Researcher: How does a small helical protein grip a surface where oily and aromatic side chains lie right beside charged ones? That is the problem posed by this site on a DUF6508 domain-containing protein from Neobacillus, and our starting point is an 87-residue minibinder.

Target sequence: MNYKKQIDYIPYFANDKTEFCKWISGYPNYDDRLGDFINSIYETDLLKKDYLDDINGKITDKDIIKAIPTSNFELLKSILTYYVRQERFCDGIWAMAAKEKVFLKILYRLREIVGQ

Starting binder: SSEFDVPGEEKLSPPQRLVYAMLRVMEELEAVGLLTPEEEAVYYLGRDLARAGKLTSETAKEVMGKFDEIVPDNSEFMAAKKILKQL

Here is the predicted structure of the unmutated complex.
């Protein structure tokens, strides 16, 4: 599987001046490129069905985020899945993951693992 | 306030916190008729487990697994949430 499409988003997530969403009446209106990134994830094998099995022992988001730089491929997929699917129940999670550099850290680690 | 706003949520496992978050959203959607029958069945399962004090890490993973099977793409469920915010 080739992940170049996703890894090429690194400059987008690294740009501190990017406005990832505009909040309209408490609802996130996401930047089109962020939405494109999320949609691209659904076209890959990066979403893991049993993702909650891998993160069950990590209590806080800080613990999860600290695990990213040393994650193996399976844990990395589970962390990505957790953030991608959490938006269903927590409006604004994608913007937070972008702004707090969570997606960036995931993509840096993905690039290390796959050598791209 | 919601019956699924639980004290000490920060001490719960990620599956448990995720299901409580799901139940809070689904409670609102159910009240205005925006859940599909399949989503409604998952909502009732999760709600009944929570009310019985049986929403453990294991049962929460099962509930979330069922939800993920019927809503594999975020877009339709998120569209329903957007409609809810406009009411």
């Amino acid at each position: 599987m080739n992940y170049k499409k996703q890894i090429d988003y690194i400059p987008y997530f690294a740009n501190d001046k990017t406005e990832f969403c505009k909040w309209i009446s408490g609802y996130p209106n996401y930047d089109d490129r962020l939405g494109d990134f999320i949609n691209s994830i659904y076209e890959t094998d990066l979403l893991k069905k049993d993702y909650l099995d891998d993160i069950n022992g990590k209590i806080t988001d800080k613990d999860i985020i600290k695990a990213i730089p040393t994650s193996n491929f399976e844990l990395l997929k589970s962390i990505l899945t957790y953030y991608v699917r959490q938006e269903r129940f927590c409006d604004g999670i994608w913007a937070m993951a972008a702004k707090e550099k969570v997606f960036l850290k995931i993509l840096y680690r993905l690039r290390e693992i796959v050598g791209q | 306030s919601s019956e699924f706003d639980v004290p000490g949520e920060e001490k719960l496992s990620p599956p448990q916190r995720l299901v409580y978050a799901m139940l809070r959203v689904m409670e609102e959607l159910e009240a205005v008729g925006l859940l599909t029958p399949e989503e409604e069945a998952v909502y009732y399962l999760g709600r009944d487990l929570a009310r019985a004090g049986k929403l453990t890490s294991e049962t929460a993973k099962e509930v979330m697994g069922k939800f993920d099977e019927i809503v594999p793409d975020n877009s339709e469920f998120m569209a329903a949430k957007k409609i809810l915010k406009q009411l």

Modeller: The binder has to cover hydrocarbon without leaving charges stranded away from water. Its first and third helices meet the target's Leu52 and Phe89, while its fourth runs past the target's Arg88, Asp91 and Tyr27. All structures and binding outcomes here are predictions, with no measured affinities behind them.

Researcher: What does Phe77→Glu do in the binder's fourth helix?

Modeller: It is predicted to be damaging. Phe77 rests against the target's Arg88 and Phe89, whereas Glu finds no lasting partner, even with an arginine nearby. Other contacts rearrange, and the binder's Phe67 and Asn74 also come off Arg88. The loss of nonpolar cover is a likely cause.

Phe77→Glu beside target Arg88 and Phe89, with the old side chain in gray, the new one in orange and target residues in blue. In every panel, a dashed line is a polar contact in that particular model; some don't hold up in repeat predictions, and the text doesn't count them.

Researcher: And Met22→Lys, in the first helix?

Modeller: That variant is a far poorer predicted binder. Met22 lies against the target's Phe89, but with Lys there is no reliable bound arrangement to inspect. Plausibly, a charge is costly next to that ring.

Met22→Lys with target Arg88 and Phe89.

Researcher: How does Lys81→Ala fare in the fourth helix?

*Task statement*
Only the line containing "Met22→Lys with target Arg88 and Phe89." and the lines after it, through the end of the data, should be copied, exactly as they are.

*Your solution*
Met22→Lys with target Arg88 and Phe89.

Researcher: How does Lys81→Ala fare in the fourth helix?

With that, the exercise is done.